Orada bembeyaz kafûrdan bir yere girdim içinde çeşitli mekânlar vardı. Birisi, ateşten daha sıcaktı. İnsan, onun içine girer ve o ateş, insanı yakmaz. Orada bazı mekanlar ılık bazı mekanlar soğuktu…
Muhyiddîn-i Arâbî, Allah’ın (c.c) izniyle kainatta izin verilen yerlere kadar Tayy-ı Mekânla gezen kutuplardan biridir. Gezip gördüğü yerlerde geleceğin insanlarına Mars’ta olduğu gibi Selam ve benzeri izler bırakmıştır. Hatta gezdiği yerlerin tamamını “Hakikat Arzı” olarak nitelendirmiştir. Futuhat-ı Mekkiye adlı eserinin 1.cilt 8.bölümünde bu gezilerinden bahsetmiştir. [13]
Muhyiddin İbni Arabi
Mehdi Ali Resul zamanında ilim çok ilerleyecek, yıldızlar arası seyahat olacak, araba ve taşıtlar havada uçacak aynı Süleyman (as)’ın koltuğu ile havada gittiği gibi.
Abdullah Gürbüz Baba
Aşağıda yer alan Arabi´nin "Dürr-i Meknûn" adlı eserinden alınarak yorumlandı. Ama bu yorumlar günümüz çizgisine uyularak yapılmıştır.

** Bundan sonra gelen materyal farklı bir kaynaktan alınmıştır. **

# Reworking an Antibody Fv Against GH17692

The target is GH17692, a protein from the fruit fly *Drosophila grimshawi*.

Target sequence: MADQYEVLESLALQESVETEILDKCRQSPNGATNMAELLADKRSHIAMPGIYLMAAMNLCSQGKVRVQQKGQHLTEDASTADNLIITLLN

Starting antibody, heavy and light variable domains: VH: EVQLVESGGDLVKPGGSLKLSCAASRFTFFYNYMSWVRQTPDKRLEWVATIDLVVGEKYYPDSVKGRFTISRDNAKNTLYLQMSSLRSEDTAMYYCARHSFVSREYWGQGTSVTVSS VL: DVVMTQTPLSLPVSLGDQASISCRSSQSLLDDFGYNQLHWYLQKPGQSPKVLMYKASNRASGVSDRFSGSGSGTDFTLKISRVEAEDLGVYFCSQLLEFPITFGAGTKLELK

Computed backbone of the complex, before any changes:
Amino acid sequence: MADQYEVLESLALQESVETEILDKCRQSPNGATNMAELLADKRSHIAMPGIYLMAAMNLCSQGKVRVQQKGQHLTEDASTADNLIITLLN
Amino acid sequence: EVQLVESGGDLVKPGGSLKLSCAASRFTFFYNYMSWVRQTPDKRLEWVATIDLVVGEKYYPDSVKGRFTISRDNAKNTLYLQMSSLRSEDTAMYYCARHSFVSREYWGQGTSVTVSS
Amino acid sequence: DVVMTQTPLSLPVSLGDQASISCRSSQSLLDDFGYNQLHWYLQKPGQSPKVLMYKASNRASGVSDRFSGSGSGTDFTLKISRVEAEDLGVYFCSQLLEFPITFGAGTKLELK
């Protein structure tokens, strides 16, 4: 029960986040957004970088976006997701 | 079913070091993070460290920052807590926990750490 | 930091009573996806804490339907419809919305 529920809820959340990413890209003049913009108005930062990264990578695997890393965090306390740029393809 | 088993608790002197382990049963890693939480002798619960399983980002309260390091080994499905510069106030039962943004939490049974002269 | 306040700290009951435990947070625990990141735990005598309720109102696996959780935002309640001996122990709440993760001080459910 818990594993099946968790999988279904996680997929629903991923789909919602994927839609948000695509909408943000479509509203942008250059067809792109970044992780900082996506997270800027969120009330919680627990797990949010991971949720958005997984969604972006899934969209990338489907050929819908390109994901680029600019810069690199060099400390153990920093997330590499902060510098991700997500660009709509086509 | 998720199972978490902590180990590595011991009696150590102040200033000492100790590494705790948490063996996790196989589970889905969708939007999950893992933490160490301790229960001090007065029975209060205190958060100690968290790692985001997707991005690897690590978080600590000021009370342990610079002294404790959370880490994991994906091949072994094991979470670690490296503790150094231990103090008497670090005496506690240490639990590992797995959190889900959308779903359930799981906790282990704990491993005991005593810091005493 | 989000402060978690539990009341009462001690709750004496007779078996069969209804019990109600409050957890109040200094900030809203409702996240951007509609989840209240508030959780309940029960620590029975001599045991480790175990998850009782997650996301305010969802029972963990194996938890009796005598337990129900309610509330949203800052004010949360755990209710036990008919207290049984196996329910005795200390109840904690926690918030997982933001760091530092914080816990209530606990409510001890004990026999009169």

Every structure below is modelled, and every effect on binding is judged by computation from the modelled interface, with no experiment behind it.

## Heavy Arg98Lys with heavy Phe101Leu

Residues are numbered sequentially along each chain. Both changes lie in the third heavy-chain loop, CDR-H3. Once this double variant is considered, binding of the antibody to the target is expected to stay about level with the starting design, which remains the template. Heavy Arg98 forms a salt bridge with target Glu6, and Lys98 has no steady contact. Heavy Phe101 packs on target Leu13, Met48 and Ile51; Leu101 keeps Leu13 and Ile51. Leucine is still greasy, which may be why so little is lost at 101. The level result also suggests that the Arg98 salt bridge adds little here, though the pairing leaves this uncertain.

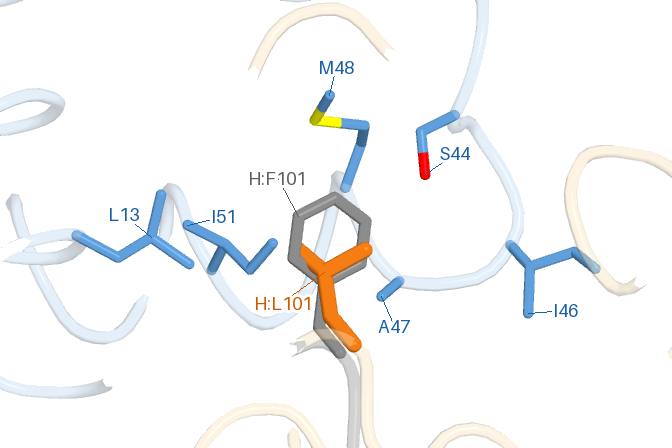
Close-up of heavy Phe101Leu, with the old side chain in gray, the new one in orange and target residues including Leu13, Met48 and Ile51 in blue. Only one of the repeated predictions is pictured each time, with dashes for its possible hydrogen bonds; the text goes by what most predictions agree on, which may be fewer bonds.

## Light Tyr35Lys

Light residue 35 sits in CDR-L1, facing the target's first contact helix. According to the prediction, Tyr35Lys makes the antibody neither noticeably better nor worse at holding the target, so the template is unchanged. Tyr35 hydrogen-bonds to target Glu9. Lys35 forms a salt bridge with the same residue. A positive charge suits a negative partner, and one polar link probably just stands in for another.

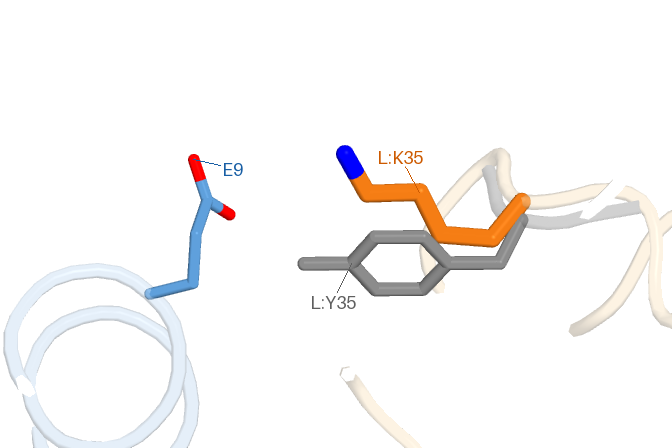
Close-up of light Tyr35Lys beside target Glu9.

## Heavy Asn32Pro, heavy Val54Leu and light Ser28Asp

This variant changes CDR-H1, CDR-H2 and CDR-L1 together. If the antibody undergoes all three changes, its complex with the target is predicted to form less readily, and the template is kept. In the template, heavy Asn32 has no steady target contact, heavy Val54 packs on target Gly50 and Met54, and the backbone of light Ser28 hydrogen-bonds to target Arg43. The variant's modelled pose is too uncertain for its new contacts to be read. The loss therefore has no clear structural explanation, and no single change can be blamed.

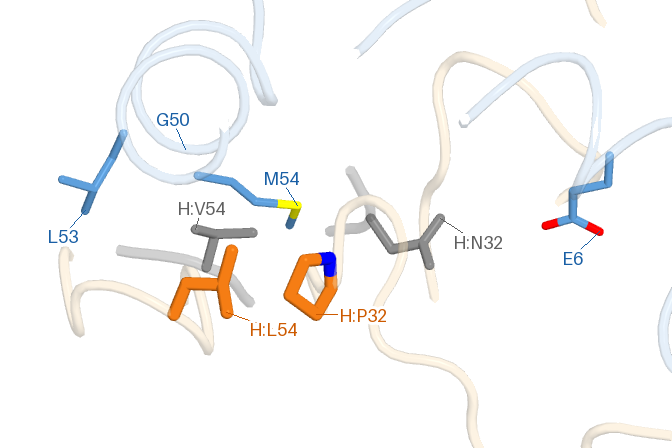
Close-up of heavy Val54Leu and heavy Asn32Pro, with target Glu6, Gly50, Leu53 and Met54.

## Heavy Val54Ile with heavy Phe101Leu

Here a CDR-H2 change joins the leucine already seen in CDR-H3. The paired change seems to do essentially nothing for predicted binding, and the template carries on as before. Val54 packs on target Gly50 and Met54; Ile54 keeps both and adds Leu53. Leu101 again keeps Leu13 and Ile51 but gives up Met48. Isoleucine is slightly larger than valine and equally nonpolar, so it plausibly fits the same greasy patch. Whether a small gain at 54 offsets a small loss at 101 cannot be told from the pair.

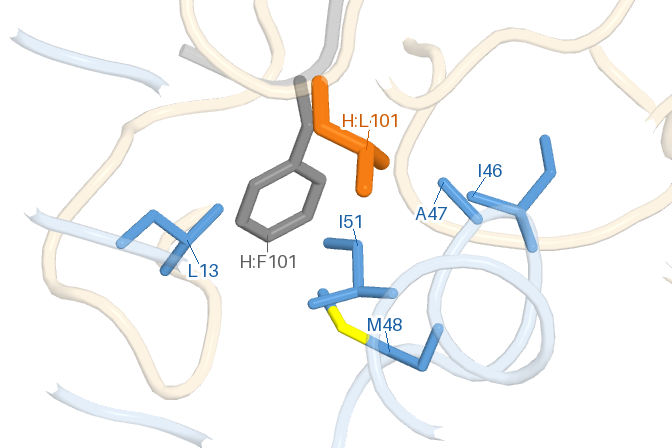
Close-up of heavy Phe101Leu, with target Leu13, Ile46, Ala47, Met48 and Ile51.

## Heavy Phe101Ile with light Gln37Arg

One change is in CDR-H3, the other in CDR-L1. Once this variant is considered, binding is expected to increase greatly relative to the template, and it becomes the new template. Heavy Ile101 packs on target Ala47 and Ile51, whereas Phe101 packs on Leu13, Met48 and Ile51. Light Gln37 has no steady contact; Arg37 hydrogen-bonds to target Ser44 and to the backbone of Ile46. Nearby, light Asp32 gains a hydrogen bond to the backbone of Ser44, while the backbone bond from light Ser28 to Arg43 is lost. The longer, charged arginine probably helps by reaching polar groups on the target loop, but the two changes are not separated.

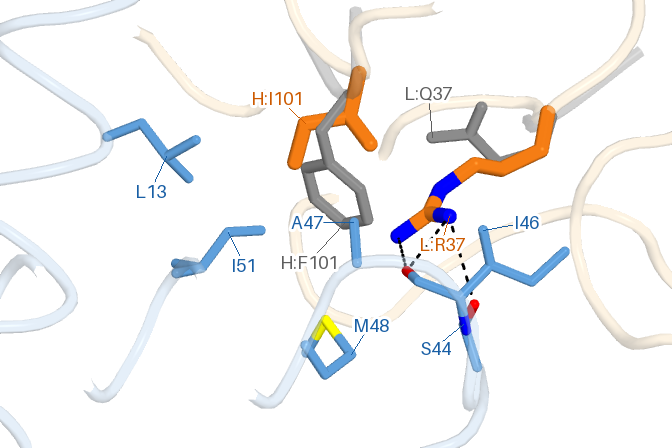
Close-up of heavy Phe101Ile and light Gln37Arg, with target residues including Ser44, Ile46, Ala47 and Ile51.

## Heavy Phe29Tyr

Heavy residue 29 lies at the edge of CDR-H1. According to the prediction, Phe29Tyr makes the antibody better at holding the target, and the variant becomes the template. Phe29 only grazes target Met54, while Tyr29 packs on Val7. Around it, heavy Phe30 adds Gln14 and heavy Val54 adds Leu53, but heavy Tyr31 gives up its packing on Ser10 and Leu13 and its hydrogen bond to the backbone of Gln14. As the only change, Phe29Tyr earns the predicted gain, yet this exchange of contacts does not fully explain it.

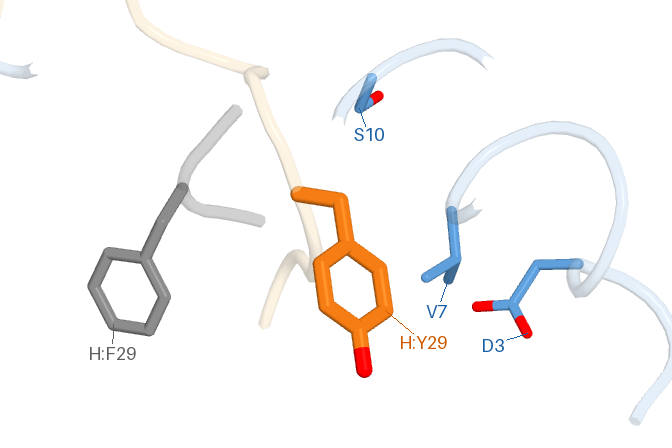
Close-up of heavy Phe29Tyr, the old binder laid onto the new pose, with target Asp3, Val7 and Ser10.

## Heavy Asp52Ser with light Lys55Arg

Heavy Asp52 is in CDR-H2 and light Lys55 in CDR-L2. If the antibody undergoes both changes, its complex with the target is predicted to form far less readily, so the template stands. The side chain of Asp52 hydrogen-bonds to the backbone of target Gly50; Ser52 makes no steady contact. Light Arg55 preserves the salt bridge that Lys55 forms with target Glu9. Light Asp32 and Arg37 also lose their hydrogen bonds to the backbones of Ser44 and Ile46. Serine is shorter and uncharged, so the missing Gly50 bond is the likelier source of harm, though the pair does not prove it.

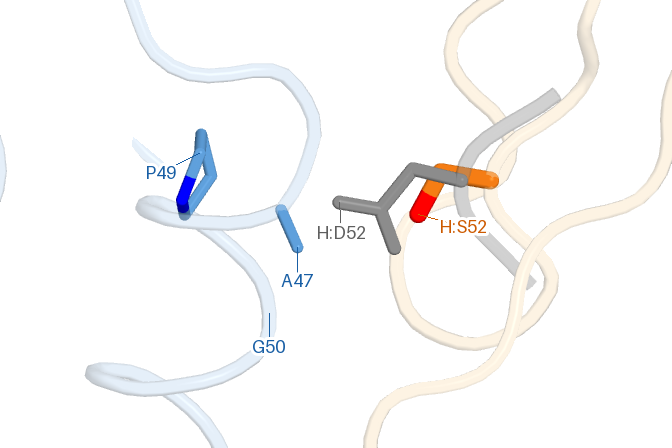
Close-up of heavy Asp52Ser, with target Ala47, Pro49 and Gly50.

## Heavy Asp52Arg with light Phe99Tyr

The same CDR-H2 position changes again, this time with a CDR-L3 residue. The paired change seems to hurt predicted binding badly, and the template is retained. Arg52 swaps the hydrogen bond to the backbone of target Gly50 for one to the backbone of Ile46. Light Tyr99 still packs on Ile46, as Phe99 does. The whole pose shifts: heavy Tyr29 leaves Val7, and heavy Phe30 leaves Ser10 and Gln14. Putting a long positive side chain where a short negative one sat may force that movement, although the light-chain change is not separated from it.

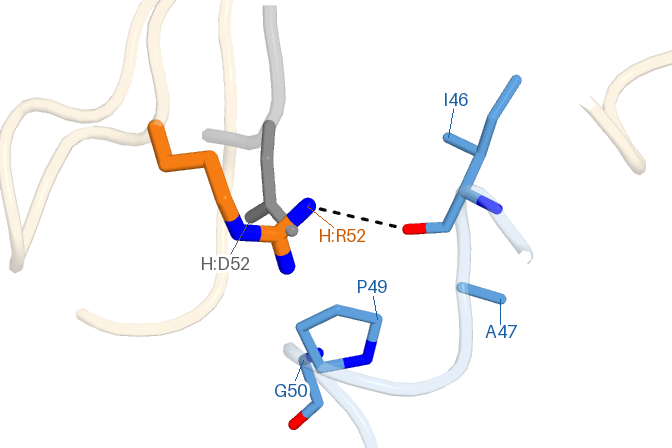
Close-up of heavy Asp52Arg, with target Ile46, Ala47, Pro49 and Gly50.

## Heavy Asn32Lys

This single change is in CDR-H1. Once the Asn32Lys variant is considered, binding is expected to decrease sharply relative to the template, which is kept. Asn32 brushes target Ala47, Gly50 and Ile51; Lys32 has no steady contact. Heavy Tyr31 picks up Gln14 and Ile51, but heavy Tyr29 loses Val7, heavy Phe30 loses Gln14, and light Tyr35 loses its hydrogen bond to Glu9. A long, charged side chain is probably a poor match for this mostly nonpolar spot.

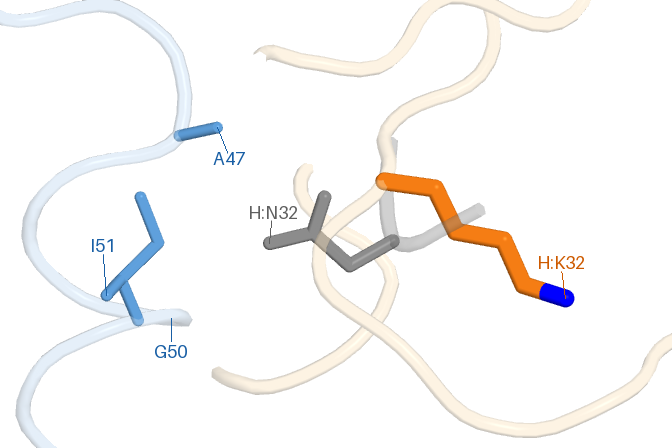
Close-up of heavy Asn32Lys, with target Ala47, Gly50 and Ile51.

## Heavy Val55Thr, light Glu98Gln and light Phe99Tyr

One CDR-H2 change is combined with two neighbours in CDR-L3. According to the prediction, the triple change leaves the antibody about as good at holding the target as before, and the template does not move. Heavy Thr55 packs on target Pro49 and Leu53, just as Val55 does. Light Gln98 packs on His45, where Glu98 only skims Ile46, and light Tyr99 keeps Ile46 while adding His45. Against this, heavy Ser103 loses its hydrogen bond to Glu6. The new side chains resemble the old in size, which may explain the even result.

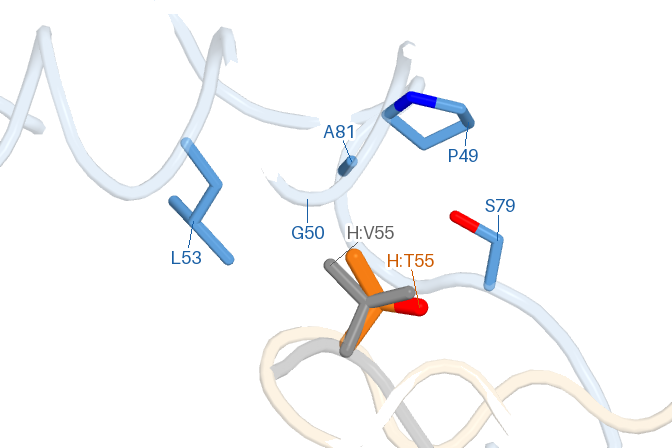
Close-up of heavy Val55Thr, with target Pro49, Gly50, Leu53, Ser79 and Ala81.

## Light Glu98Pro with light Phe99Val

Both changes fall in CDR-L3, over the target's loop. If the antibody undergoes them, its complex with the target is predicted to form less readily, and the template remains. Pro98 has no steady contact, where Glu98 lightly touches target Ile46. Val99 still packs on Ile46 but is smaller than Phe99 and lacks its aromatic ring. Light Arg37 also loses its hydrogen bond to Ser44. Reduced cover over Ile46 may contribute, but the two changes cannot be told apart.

Ulu Tanrı 18.000 alem yarattı. Birçok mahluk ile doldurdu. Kiminde melekler, kiminde türlü türlü mahluk vardır. O alemlerin birisi Zümrüd alemiydi. Onlar uça uça kendi alemlerinin hududuna geldiler ve başka bir aleme geçmeye karar verdiler. Havaya aktılar, süzüldüler, küreleri geçtiler ve geri dönmediler.
Yorum: Galaktik yolculuk daha iyi anlatılabilir mi? Kimbilir ne zaman geri dönecekler. Kimler mi? Bilmiyoruz ama belki de geldiler..

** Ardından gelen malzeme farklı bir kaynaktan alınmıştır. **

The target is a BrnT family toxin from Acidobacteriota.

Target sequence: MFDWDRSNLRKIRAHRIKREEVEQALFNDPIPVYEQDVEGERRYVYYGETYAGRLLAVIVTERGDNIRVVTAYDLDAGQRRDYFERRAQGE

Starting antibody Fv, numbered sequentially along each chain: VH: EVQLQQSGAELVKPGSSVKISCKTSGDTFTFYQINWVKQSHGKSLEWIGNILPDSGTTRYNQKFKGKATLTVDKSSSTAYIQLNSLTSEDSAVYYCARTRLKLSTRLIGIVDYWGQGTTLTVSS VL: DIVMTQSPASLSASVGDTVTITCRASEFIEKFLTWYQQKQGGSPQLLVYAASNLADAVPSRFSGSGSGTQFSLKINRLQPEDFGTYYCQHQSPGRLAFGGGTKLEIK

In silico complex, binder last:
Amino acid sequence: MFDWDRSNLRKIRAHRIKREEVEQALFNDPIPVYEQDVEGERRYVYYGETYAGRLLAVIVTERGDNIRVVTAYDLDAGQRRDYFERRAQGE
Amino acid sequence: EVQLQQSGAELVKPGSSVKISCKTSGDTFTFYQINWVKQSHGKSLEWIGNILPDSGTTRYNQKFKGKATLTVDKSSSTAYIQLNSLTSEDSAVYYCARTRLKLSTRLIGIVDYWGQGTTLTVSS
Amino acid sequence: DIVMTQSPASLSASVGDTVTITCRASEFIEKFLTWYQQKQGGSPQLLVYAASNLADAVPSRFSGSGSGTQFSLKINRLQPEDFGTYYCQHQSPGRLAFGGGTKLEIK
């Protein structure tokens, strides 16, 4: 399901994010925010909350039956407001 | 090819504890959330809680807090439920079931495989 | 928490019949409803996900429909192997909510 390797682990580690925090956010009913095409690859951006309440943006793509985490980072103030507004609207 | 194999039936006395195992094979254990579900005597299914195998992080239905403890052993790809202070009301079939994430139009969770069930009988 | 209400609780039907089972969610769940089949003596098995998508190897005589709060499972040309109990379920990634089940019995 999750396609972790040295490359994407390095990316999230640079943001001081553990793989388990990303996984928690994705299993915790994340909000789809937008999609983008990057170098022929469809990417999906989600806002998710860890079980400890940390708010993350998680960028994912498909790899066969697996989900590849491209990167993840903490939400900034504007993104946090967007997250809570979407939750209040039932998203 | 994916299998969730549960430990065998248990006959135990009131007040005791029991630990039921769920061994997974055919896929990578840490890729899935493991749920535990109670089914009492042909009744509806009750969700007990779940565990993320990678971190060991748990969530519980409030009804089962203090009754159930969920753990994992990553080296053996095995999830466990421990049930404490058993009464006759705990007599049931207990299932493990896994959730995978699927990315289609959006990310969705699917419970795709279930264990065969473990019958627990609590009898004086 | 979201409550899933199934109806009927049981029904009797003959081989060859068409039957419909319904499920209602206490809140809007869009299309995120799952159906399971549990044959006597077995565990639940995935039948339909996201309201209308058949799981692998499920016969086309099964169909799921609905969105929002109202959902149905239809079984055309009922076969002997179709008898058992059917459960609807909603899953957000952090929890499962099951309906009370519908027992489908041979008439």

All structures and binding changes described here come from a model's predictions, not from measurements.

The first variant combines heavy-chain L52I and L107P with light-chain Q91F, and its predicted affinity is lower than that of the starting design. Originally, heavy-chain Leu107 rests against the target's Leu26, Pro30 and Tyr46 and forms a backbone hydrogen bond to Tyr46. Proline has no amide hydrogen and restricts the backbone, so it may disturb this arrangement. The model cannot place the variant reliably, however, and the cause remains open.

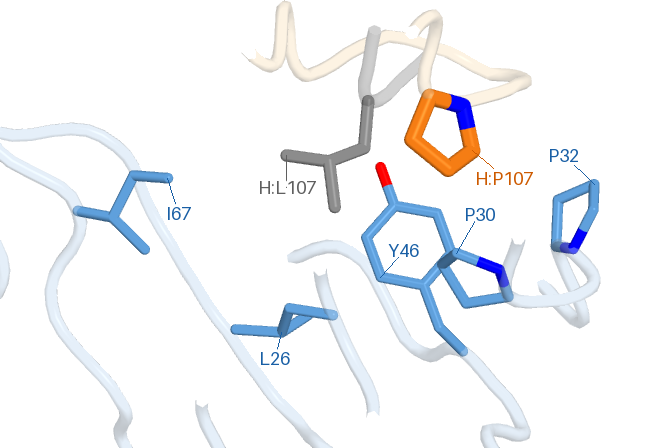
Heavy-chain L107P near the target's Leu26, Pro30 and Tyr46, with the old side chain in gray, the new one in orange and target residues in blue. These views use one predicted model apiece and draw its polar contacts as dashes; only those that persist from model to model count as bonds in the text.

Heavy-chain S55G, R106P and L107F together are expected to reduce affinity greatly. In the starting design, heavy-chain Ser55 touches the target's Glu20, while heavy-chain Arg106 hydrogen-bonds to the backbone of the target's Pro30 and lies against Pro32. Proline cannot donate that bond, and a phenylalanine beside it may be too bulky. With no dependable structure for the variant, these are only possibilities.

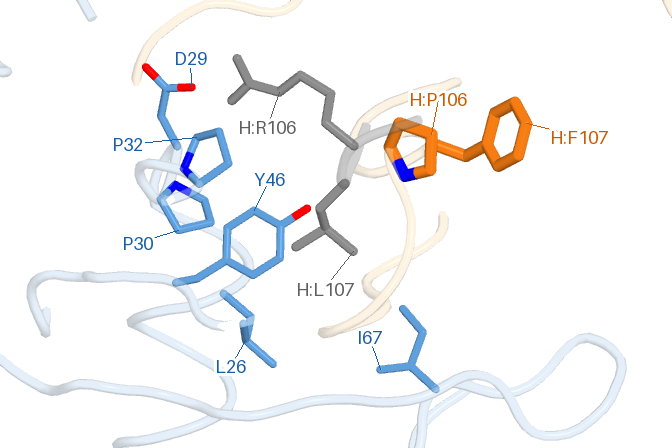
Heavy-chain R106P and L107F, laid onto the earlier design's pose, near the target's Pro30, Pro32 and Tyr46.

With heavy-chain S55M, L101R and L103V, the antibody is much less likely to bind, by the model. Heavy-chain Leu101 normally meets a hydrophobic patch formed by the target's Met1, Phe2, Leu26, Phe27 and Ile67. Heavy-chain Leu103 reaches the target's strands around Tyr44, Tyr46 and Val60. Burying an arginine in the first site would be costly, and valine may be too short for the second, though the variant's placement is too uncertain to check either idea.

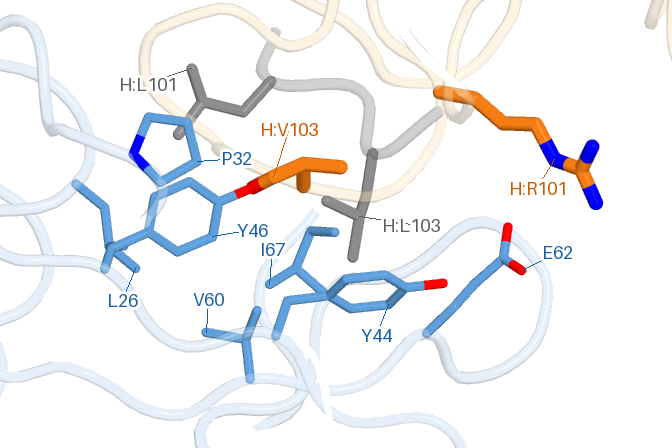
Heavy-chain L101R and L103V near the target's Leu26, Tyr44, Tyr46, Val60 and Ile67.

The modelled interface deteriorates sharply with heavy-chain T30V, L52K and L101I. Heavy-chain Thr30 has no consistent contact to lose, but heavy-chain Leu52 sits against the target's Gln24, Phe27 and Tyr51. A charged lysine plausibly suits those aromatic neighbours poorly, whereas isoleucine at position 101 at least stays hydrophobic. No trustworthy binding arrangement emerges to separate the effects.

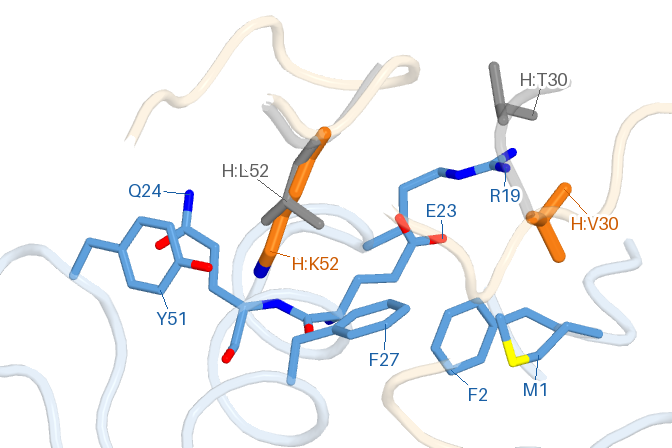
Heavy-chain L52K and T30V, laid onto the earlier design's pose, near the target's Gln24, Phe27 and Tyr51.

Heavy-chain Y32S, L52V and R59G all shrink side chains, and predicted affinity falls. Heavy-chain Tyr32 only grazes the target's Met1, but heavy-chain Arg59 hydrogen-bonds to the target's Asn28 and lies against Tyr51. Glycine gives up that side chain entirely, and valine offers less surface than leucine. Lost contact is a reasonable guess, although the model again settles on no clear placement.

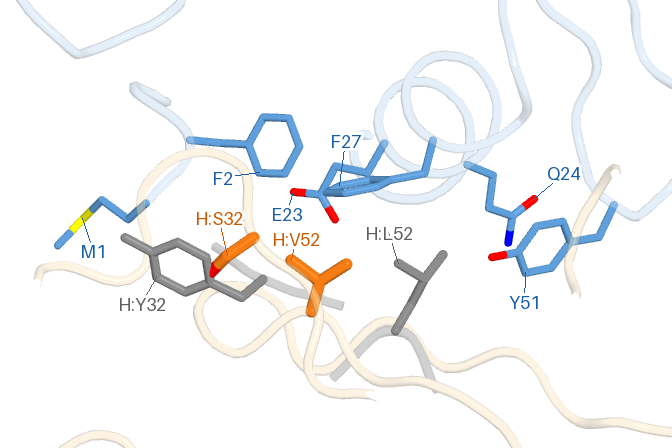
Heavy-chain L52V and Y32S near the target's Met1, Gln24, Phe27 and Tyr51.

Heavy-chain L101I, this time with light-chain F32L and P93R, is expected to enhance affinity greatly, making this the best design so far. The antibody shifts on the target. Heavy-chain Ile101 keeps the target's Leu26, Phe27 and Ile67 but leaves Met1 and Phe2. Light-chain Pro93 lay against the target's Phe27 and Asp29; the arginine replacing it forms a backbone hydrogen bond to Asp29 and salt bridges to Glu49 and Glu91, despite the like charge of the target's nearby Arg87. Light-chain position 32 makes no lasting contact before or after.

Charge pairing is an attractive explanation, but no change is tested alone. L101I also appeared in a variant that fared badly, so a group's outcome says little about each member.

Süleyman´ın tahtı bir acayipti. Uzunluğu üç mildi. Sağ ve sol yanlarında 12.000´er kürsü vardı, buralardaki kızıl altın ve gümüş sandalyelere bilginler otururdu. Süleyman´ın bulunduğu kürsü, dört arşın (2.72 m.) büyüklüğündeydi. Kürsüde altından ve gümüşten yapılmış kutsal kitaplardan dersler veren oniki hoca vardı. Seslerini Süleyman´ın kulağına rüzgar ***ürürdü. Tahtı da rüzgar ***ürürdü. Rüzgar dört tarafından eser, tahtı ağır ağır kaldırırdı. Tahtın üzerinde sırçadan bir ev vardı ve daha onun üzerinde iki altın aslan duruyordu. Süleyman ne zaman ayağını tahta bassa, taht çevrilirdi. Aslanlar ayağa kalkar, pençelerini açarlar, kuyruklarını yere vururlardı. Süleyman ne zaman kürsüye binse, güneş yüzlüler inciler ve ateşler saçarlardı.
Yorum: Tüm anlatılanları elektromanyetik aygıtlara dönüştürün. Altın ve gümüşleri de titanyum veya diğer elementler olarak kabul edin. Ne görüyorsunuz?